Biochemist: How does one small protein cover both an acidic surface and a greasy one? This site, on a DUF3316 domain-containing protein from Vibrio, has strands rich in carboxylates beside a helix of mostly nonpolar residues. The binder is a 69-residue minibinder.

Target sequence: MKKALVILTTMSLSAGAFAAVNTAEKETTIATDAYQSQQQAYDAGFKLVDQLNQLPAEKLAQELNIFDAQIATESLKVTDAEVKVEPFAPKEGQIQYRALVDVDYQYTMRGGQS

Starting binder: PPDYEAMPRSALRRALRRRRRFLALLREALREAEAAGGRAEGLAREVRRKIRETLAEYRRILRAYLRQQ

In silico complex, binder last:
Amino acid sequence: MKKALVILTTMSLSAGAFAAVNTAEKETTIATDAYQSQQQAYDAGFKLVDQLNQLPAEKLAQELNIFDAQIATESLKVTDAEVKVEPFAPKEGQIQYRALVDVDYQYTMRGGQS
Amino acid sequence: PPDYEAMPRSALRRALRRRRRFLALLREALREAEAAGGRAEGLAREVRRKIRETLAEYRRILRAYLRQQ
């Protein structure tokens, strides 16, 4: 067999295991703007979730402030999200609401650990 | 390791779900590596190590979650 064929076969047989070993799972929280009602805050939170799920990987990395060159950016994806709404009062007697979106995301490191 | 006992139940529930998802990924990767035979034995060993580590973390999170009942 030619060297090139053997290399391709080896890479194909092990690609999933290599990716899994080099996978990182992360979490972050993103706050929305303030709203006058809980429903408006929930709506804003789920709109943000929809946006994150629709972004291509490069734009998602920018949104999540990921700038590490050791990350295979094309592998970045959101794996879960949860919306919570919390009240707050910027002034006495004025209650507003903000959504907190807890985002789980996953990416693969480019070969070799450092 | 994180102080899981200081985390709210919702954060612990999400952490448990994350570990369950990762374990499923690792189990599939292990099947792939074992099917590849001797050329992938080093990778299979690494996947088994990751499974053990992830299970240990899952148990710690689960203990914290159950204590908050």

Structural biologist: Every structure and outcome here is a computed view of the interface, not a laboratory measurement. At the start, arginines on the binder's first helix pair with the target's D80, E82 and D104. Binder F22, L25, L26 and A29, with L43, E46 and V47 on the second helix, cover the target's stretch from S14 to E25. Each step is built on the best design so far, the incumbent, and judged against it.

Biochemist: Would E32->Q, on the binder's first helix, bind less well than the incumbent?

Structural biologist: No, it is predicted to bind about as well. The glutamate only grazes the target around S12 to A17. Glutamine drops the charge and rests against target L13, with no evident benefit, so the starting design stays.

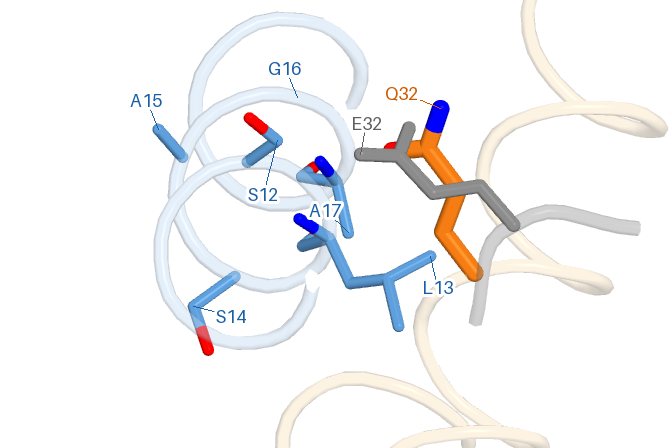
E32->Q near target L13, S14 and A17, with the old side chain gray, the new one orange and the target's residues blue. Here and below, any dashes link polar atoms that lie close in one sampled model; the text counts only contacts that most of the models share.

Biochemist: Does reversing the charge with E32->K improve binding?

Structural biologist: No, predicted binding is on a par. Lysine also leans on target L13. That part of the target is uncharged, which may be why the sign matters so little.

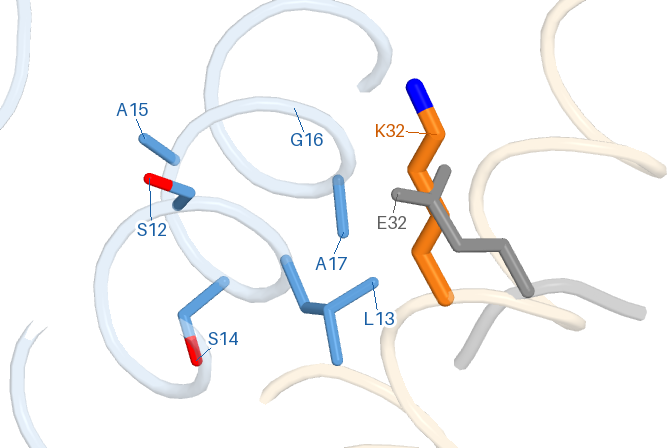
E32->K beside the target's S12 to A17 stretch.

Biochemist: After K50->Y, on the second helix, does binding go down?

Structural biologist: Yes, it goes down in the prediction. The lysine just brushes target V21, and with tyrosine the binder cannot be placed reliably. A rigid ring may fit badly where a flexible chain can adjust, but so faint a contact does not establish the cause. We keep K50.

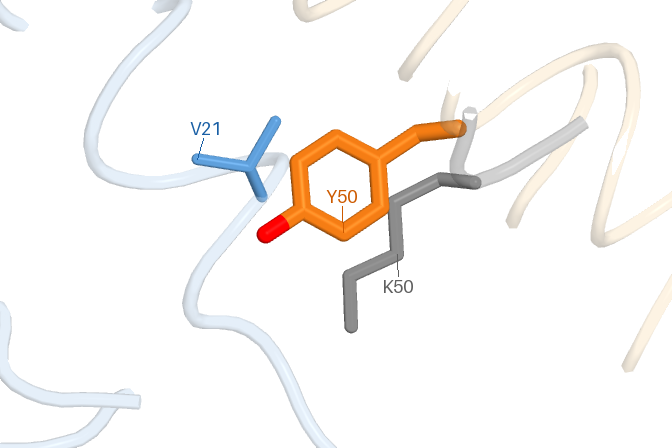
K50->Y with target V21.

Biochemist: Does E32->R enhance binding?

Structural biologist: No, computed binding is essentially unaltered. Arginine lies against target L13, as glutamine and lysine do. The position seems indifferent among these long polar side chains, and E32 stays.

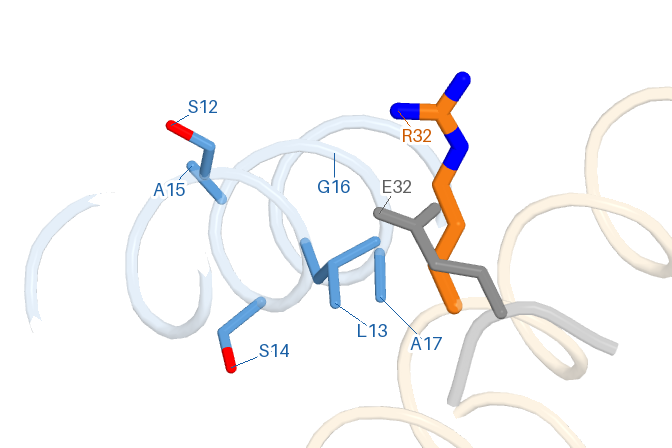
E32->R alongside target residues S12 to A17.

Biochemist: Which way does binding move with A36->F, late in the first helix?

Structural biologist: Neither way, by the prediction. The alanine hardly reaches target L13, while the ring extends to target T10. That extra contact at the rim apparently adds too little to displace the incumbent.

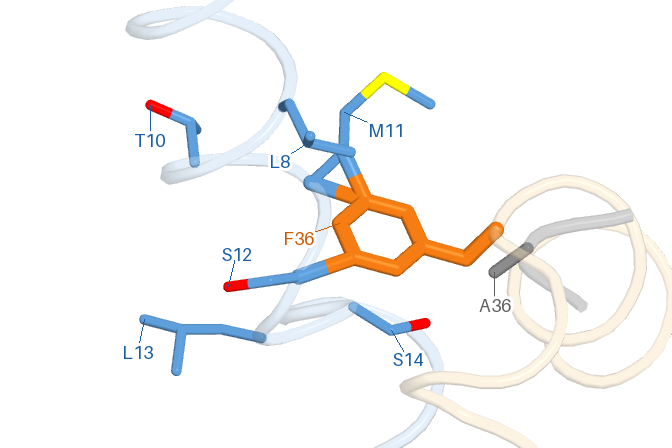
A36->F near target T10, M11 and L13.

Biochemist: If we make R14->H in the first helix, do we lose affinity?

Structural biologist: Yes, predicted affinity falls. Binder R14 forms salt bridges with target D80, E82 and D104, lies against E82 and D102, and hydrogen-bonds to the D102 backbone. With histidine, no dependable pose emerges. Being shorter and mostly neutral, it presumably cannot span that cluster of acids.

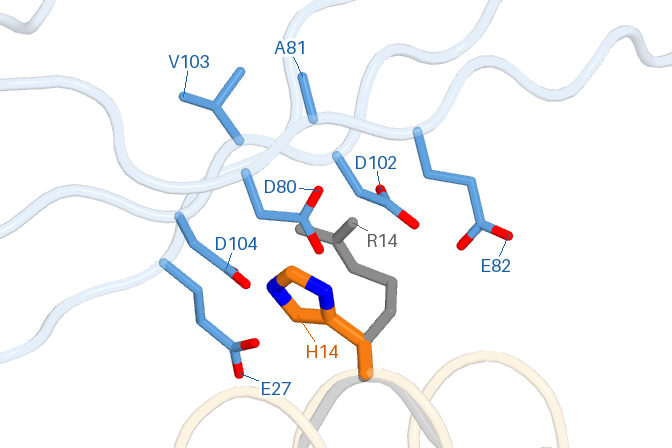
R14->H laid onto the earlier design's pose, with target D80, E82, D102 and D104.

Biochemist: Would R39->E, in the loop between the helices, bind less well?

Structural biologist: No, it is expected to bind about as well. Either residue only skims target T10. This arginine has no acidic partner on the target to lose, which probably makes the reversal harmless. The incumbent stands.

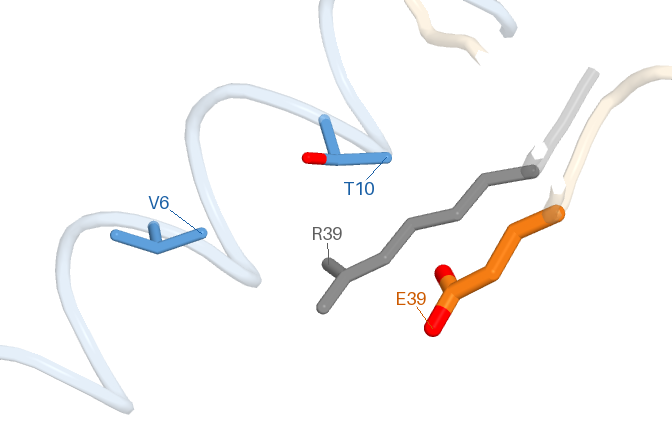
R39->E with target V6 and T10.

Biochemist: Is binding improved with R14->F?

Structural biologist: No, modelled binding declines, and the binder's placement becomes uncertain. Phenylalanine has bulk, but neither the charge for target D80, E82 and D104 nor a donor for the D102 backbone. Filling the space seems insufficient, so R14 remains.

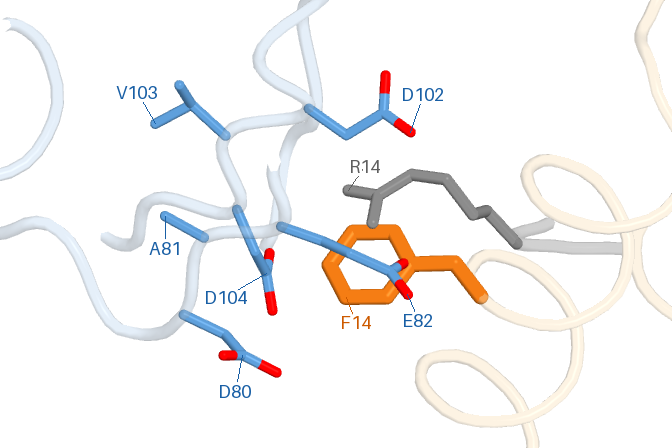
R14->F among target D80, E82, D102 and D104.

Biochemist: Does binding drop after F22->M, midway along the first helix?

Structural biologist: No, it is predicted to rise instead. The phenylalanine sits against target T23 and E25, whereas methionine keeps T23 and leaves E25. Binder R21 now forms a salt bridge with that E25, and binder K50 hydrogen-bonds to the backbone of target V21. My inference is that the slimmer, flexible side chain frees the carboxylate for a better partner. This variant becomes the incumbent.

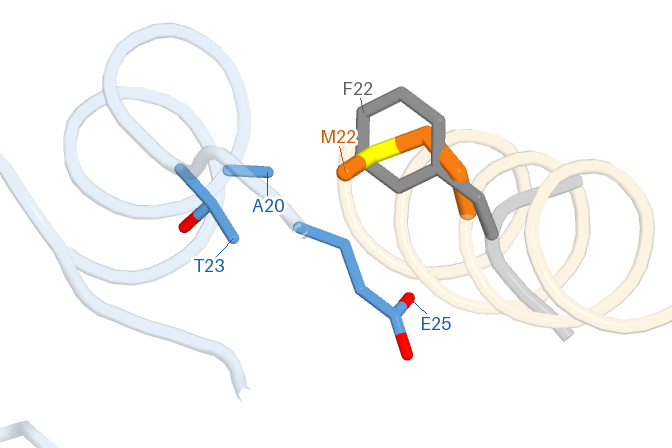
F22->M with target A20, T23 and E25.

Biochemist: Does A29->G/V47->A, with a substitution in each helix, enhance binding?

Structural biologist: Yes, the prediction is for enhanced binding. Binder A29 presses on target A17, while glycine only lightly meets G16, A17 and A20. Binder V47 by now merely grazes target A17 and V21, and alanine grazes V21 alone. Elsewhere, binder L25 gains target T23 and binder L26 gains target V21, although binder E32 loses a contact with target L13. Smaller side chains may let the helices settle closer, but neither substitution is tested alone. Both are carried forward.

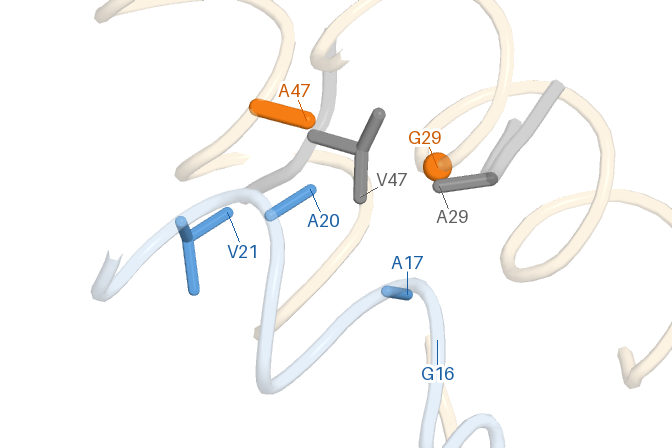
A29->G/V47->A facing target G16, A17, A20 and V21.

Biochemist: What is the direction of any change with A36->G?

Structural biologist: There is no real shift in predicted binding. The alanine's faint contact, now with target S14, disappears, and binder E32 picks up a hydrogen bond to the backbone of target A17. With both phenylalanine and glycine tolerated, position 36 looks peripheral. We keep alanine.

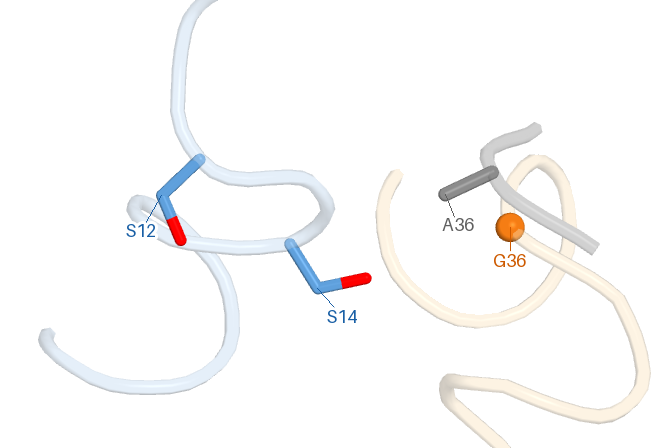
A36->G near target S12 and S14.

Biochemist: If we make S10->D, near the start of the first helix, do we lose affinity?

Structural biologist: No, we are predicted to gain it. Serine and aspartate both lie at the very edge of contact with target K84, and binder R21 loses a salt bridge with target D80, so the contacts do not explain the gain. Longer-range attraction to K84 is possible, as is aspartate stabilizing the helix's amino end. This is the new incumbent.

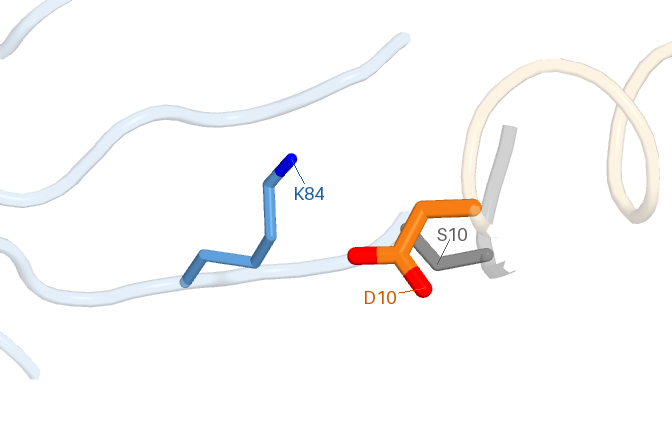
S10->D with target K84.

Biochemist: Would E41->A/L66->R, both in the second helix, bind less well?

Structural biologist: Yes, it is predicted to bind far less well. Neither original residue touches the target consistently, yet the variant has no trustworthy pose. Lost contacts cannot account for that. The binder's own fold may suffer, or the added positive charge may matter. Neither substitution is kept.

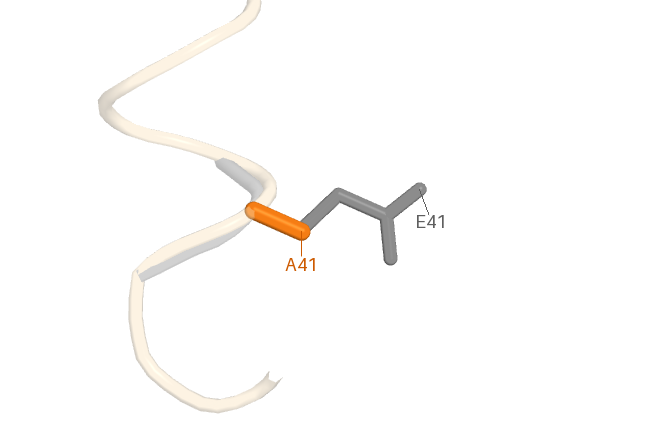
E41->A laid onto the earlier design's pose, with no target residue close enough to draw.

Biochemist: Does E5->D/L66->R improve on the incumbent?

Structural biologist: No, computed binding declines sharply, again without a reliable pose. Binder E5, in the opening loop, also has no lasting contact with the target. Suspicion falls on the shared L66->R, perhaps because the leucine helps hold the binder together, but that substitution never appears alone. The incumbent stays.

■ ■ ■ ■

WHAT IS BEING ASKED: Transcribe every entry exactly, leaving out the pictures.

RESPONSE AREA:
Biochemist: How does one small protein cover both an acidic surface and a greasy one? This site, on a DUF3316 domain-containing protein from Vibrio, has strands rich in carboxylates beside a helix of mostly nonpolar residues. The binder is a 69-residue minibinder.

Target sequence: MKKALVILTTMSLSAGAFAAVNTAEKETTIATDAYQSQQQAYDAGFKLVDQLNQLPAEKLAQELNIFDAQIATESLKVTDAEVKVEPFAPKEGQIQYRALVDVDYQYTMRGGQS

Starting binder: PPDYEAMPRSALRRALRRRRRFLALLREALREAEAAGGRAEGLAREVRRKIRETLAEYRRILRAYLRQQ

In silico complex, binder last:
Amino acid sequence: MKKALVILTTMSLSAGAFAAVNTAEKETTIATDAYQSQQQAYDAGFKLVDQLNQLPAEKLAQELNIFDAQIATESLKVTDAEVKVEPFAPKEGQIQYRALVDVDYQYTMRGGQS
Amino acid sequence: PPDYEAMPRSALRRALRRRRRFLALLREALREAEAAGGRAEGLAREVRRKIRETLAEYRRILRAYLRQQ
């Protein structure tokens, strides 16, 4: 067999295991703007979730402030999200609401650990 | 390791779900590596190590979650 064929076969047989070993799972929280009602805050939170799920990987990395060159950016994806709404009062007697979106995301490191 | 006992139940529930998802990924990767035979034995060993580590973390999170009942 030619060297090139053997290399391709080896890479194909092990690609999933290599990716899994080099996978990182992360979490972050993103706050929305303030709203006058809980429903408006929930709506804003789920709109943000929809946006994150629709972004291509490069734009998602920018949104999540990921700038590490050791990350295979094309592998970045959101794996879960949860919306919570919390009240707050910027002034006495004025209650507003903000959504907190807890985002789980996953990416693969480019070969070799450092 | 994180102080899981200081985390709210919702954060612990999400952490448990994350570990369950990762374990499923690792189990599939292990099947792939074992099917590849001797050329992938080093990778299979690494996947088994990751499974053990992830299970240990899952148990710690689960203990914290159950204590908050």

Structural biologist: Every structure and outcome here is a computed view of the interface, not a laboratory measurement. At the start, arginines on the binder's first helix pair with the target's D80, E82 and D104. Binder F22, L25, L26 and A29, with L43, E46 and V47 on the second helix, cover the target's stretch from S14 to E25. Each step is built on the best design so far, the incumbent, and judged against it.

Biochemist: Would E32->Q, on the binder's first helix, bind less well than the incumbent?

Structural biologist: No, it is predicted to bind about as well. The glutamate only grazes the target around S12 to A17. Glutamine drops the charge and rests against target L13, with no evident benefit, so the starting design stays.

E32->Q near target L13, S14 and A17, with the old side chain gray, the new one orange and the target's residues blue. Here and below, any dashes link polar atoms that lie close in one sampled model; the text counts only contacts that most of the models share.

Biochemist: Does reversing the charge with E32->K improve binding?

Structural biologist: No, predicted binding is on a par. Lysine also leans on target L13. That part of the target is uncharged, which may be why the sign matters so little.

E32->K beside the target's S12 to A17 stretch.

Biochemist: After K50->Y, on the second helix, does binding go down?

Structural biologist: Yes, it goes down in the prediction. The lysine just brushes target V21, and with tyrosine the binder cannot be placed reliably. A rigid ring may fit badly where a flexible chain can adjust, but so faint a contact does not establish the cause. We keep K50.

K50->Y with target V21.

Biochemist: Does E32->R enhance binding?

Structural biologist: No, computed binding is essentially unaltered. Arginine lies against target L13, as glutamine and lysine do. The position seems indifferent among these long polar side chains, and E32 stays.

E32->R alongside target residues S12 to A17.

Biochemist: Which way does binding move with A36->F, late in the first helix?

Structural biologist: Neither way, by the prediction. The alanine hardly reaches target L13, while the ring extends to target T10. That extra contact at the rim apparently adds too little to displace the incumbent.

A36->F near target T10, M11 and L13.

Biochemist: If we make R14->H in the first helix, do we lose affinity?

Structural biologist: Yes, predicted affinity falls. Binder R14 forms salt bridges with target D80, E82 and D104, lies against E82 and D102, and hydrogen-bonds to the D102 backbone. With histidine, no dependable pose emerges. Being shorter and mostly neutral, it presumably cannot span that cluster of acids.

R14->H laid onto the earlier design's pose, with target D80, E82, D102 and D104.

Biochemist: Would R39->E, in the loop between the helices, bind less well?

Structural biologist: No, it is expected to bind about as well. Either residue only skims target T10. This arginine has no acidic partner on the target to lose, which probably makes the reversal harmless. The incumbent stands.

R39->E with target V6 and T10.

Biochemist: Is binding improved with R14->F?

Structural biologist: No, modelled binding declines, and the binder's placement becomes uncertain. Phenylalanine has bulk, but neither the charge for target D80, E82 and D104 nor a donor for the D102 backbone. Filling the space seems insufficient, so R14 remains.

R14->F among target D80, E82, D102 and D104.

Biochemist: Does binding drop after F22->M, midway along the first helix?

Structural biologist: No, it is predicted to rise instead. The phenylalanine sits against target T23 and E25, whereas methionine keeps T23 and leaves E25. Binder R21 now forms a salt bridge with that E25, and binder K50 hydrogen-bonds to the backbone of target V21. My inference is that the slimmer, flexible side chain frees the carboxylate for a better partner. This variant becomes the incumbent.

F22->M with target A20, T23 and E25.

Biochemist: Does A29->G/V47->A, with a substitution in each helix, enhance binding?

Structural biologist: Yes, the prediction is for enhanced binding. Binder A29 presses on target A17, while glycine only lightly meets G16, A17 and A20. Binder V47 by now merely grazes target A17 and V21, and alanine grazes V21 alone. Elsewhere, binder L25 gains target T23 and binder L26 gains target V21, although binder E32 loses a contact with target L13. Smaller side chains may let the helices settle closer, but neither substitution is tested alone. Both are carried forward.

A29->G/V47->A facing target G16, A17, A20 and V21.

Biochemist: What is the direction of any change with A36->G?

Structural biologist: There is no real shift in predicted binding. The alanine's faint contact, now with target S14, disappears, and binder E32 picks up a hydrogen bond to the backbone of target A17. With both phenylalanine and glycine tolerated, position 36 looks peripheral. We keep alanine.

A36->G near target S12 and S14.

Biochemist: If we make S10->D, near the start of the first helix, do we lose affinity?

Structural biologist: No, we are predicted to gain it. Serine and aspartate both lie at the very edge of contact with target K84, and binder R21 loses a salt bridge with target D80, so the contacts do not explain the gain. Longer-range attraction to K84 is possible, as is aspartate stabilizing the helix's amino end. This is the new incumbent.

S10->D with target K84.

Biochemist: Would E41->A/L66->R, both in the second helix, bind less well?

Structural biologist: Yes, it is predicted to bind far less well. Neither original residue touches the target consistently, yet the variant has no trustworthy pose. Lost contacts cannot account for that. The binder's own fold may suffer, or the added positive charge may matter. Neither substitution is kept.

E41->A laid onto the earlier design's pose, with no target residue close enough to draw.

Biochemist: Does E5->D/L66->R improve on the incumbent?

Structural biologist: No, computed binding declines sharply, again without a reliable pose. Binder E5, in the opening loop, also has no lasting contact with the target. Suspicion falls on the shared L66->R, perhaps because the leucine helps hold the binder together, but that substitution never appears alone. The incumbent stays.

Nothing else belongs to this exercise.